> [Exercise details]
Would you retype exactly the lines below, starting with the one that has "V35 contacts I142, and" and going on through the one that has "Result: No, predicted binding declines steeply, and", with no pictures and nothing else?

[[ Source information open ]]

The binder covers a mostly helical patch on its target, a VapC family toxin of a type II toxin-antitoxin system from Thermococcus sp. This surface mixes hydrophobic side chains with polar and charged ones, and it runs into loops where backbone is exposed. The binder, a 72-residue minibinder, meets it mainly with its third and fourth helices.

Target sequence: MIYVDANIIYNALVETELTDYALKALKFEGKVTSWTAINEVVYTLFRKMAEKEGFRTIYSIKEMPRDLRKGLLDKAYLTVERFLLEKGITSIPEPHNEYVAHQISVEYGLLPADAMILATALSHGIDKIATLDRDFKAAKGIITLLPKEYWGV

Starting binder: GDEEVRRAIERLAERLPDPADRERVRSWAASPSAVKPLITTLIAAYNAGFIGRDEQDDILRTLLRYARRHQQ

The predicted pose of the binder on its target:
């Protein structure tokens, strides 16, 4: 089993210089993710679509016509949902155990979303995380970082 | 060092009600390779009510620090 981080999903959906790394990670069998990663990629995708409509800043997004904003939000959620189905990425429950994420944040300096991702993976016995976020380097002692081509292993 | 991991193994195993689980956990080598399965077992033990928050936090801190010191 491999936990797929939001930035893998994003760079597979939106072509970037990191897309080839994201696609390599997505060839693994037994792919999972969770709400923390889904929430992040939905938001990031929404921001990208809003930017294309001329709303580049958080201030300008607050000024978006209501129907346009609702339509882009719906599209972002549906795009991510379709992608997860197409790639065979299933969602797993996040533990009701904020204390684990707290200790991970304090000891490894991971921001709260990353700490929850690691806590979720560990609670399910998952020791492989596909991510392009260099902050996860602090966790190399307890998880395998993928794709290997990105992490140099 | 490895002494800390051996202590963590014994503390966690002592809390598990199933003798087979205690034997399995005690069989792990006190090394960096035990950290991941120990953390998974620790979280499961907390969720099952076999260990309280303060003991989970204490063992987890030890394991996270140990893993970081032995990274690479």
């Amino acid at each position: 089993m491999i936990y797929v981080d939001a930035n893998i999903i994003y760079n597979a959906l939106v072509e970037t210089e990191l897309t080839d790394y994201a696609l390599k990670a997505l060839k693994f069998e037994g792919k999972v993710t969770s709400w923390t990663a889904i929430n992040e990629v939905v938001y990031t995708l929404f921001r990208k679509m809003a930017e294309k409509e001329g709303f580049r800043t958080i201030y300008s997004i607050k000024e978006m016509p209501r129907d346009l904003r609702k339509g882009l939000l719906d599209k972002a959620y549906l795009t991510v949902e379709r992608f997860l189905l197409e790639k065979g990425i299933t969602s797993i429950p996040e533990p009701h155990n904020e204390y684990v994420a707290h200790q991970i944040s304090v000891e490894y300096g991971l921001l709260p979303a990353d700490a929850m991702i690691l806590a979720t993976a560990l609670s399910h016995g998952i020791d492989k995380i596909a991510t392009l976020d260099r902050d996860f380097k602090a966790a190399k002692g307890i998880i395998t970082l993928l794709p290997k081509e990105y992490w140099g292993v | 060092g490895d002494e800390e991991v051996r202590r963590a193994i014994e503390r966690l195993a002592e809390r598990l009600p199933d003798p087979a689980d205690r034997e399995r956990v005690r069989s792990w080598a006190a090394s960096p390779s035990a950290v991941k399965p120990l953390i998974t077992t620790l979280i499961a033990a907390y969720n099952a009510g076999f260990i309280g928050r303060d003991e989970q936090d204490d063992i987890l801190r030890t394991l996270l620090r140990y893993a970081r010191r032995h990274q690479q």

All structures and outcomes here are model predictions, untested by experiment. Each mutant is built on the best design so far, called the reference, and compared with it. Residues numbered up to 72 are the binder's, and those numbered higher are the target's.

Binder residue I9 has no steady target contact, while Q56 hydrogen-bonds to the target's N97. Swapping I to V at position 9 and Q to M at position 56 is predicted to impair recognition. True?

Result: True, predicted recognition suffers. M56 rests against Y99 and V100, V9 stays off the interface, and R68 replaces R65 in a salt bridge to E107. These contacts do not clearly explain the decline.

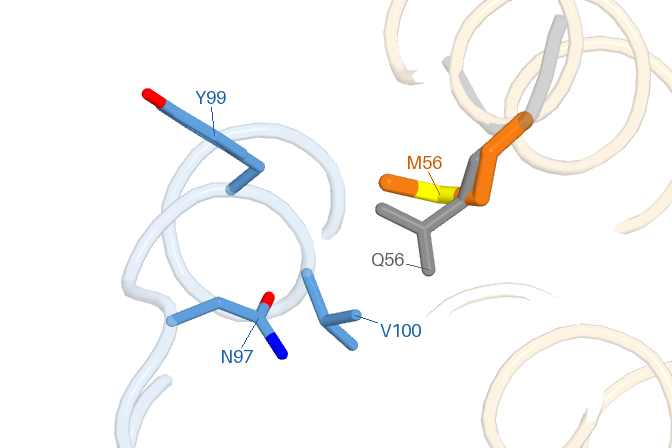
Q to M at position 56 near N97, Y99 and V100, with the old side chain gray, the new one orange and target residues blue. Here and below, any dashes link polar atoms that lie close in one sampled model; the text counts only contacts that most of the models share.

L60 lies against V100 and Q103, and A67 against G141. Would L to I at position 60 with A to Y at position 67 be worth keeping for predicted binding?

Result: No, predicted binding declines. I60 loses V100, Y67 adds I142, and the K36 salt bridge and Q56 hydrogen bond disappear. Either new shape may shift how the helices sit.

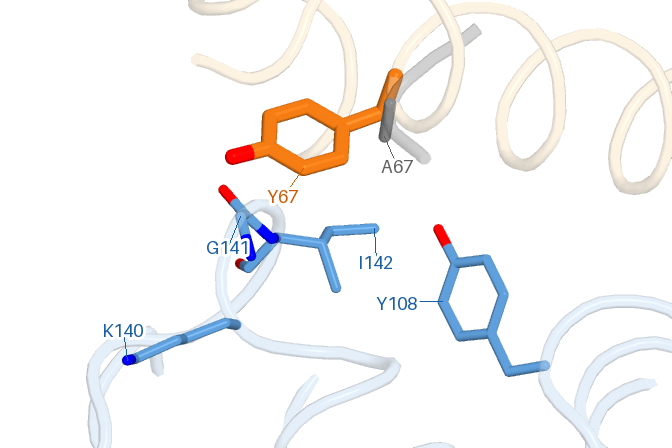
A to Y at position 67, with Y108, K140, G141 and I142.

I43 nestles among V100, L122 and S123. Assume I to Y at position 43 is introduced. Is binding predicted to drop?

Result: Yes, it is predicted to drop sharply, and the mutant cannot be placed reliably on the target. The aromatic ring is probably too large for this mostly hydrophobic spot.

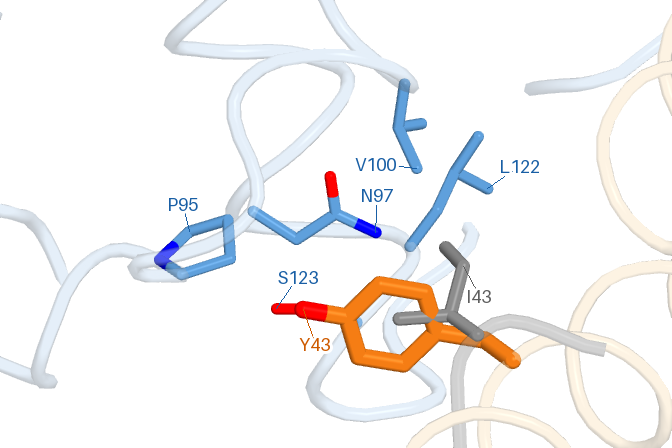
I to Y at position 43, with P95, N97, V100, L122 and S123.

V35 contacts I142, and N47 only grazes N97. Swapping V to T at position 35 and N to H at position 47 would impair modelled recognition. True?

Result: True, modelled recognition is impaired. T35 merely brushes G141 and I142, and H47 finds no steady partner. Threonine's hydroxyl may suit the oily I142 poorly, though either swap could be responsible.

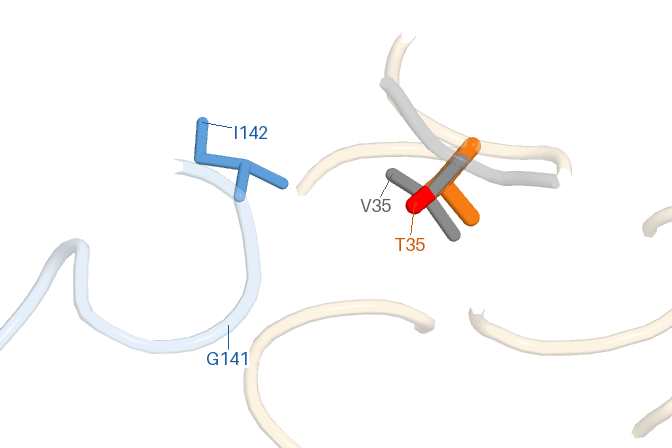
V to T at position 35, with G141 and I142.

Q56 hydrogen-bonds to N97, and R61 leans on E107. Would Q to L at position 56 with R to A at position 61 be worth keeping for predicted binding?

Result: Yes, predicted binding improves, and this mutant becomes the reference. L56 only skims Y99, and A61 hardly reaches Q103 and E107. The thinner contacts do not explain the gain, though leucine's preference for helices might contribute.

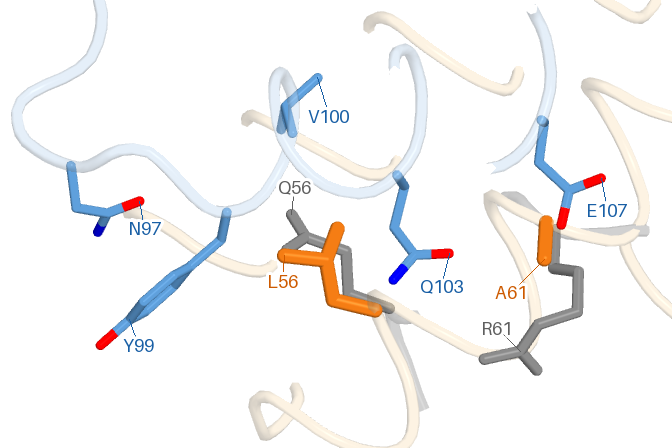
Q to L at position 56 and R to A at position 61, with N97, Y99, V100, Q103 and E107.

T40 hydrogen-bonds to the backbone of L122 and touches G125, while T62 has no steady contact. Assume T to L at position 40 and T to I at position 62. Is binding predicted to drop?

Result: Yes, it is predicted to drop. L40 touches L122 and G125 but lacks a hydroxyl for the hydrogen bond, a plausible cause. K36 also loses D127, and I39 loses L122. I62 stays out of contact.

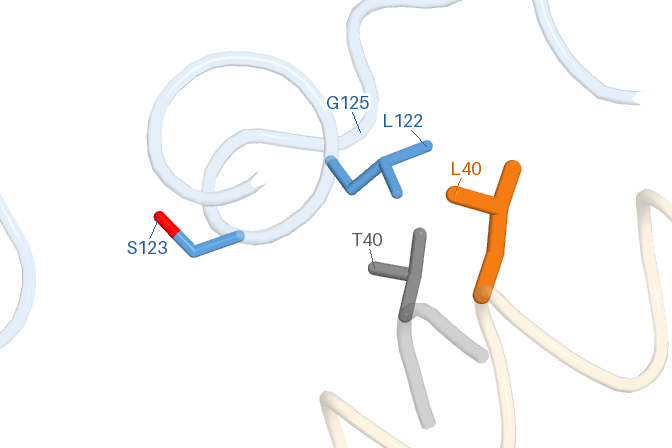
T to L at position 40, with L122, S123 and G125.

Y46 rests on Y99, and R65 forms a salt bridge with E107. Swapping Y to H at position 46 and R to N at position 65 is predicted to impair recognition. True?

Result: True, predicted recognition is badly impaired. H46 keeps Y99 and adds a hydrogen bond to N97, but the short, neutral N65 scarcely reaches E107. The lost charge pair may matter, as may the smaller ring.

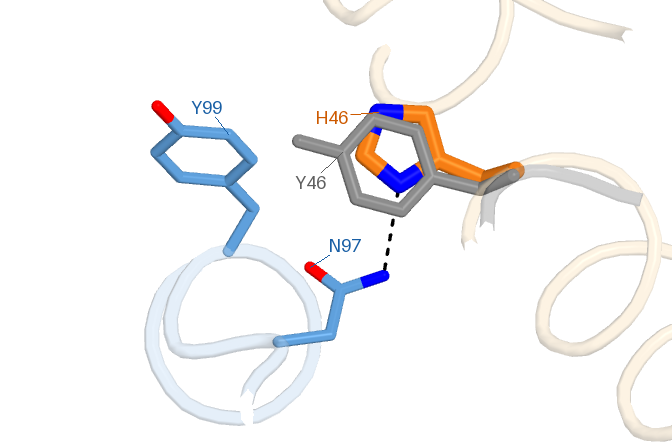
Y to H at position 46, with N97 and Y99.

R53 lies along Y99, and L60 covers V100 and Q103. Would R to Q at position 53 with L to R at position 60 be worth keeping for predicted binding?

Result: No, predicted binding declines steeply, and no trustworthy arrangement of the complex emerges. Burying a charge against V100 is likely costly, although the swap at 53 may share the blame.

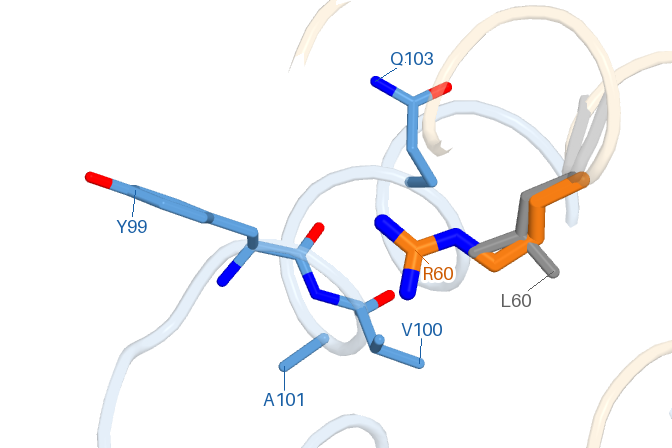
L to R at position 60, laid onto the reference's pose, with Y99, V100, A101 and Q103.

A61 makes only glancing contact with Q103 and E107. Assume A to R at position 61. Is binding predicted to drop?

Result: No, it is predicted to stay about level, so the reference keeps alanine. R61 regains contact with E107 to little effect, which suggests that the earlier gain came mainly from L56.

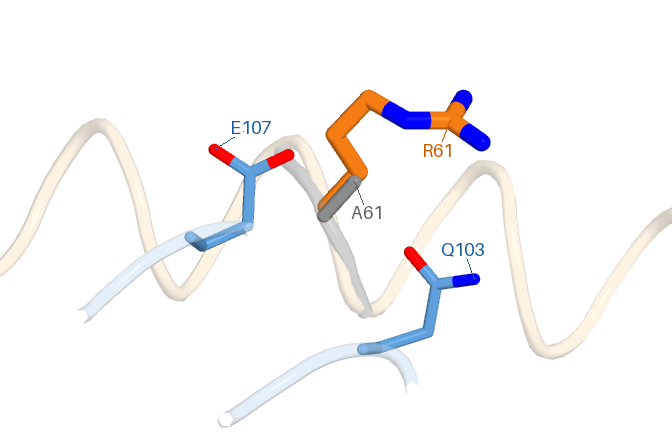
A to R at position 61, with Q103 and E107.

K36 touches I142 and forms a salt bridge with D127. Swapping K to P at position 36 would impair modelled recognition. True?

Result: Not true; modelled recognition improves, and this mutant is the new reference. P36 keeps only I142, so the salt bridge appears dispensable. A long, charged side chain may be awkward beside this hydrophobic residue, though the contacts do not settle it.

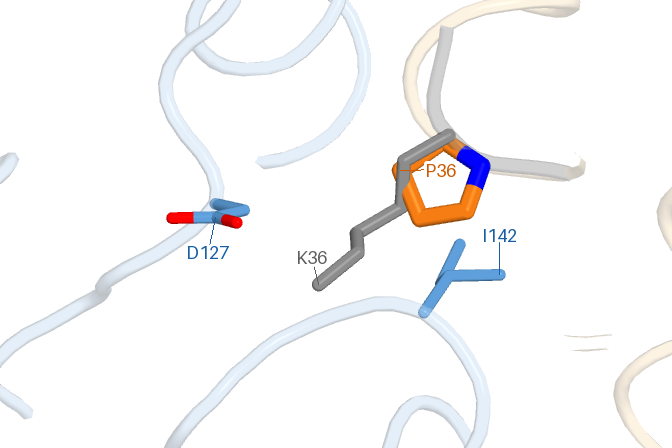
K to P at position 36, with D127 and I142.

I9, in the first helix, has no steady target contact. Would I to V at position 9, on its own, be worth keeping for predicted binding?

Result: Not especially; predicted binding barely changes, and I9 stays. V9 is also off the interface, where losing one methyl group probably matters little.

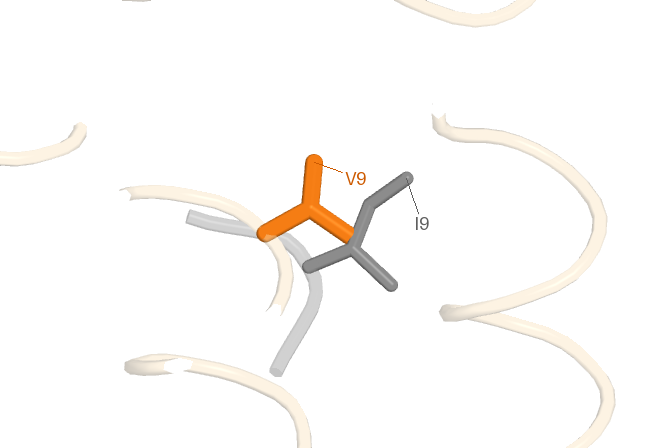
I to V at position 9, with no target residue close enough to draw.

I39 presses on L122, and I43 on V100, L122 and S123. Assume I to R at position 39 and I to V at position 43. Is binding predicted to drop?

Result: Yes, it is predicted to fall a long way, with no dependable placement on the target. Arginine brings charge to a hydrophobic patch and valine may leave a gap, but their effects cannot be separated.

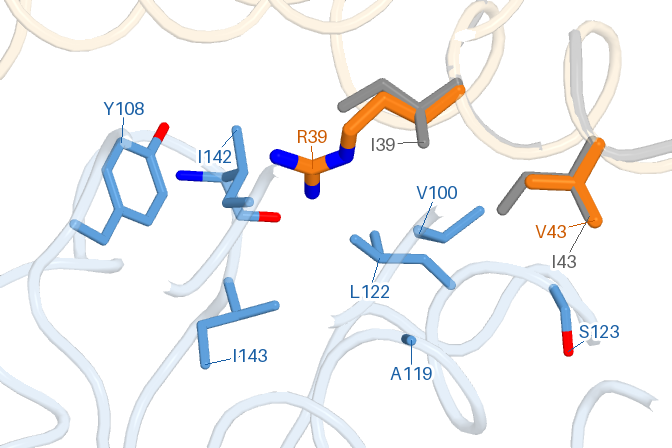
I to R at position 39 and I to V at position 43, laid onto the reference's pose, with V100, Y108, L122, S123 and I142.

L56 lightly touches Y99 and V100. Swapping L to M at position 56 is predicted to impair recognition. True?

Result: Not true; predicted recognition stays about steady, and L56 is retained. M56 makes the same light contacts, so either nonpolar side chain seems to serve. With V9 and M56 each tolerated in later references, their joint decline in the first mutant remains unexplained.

[[ Source information closed ]]

> [Completed exercise]
V35 contacts I142, and N47 only grazes N97. Swapping V to T at position 35 and N to H at position 47 would impair modelled recognition. True?

Result: True, modelled recognition is impaired. T35 merely brushes G141 and I142, and H47 finds no steady partner. Threonine's hydroxyl may suit the oily I142 poorly, though either swap could be responsible.

V to T at position 35, with G141 and I142.

Q56 hydrogen-bonds to N97, and R61 leans on E107. Would Q to L at position 56 with R to A at position 61 be worth keeping for predicted binding?

Result: Yes, predicted binding improves, and this mutant becomes the reference. L56 only skims Y99, and A61 hardly reaches Q103 and E107. The thinner contacts do not explain the gain, though leucine's preference for helices might contribute.

Q to L at position 56 and R to A at position 61, with N97, Y99, V100, Q103 and E107.

T40 hydrogen-bonds to the backbone of L122 and touches G125, while T62 has no steady contact. Assume T to L at position 40 and T to I at position 62. Is binding predicted to drop?

Result: Yes, it is predicted to drop. L40 touches L122 and G125 but lacks a hydroxyl for the hydrogen bond, a plausible cause. K36 also loses D127, and I39 loses L122. I62 stays out of contact.

T to L at position 40, with L122, S123 and G125.

Y46 rests on Y99, and R65 forms a salt bridge with E107. Swapping Y to H at position 46 and R to N at position 65 is predicted to impair recognition. True?

Result: True, predicted recognition is badly impaired. H46 keeps Y99 and adds a hydrogen bond to N97, but the short, neutral N65 scarcely reaches E107. The lost charge pair may matter, as may the smaller ring.

Y to H at position 46, with N97 and Y99.

R53 lies along Y99, and L60 covers V100 and Q103. Would R to Q at position 53 with L to R at position 60 be worth keeping for predicted binding?

Result: No, predicted binding declines steeply, and no trustworthy arrangement of the complex emerges. Burying a charge against V100 is likely costly, although the swap at 53 may share the blame.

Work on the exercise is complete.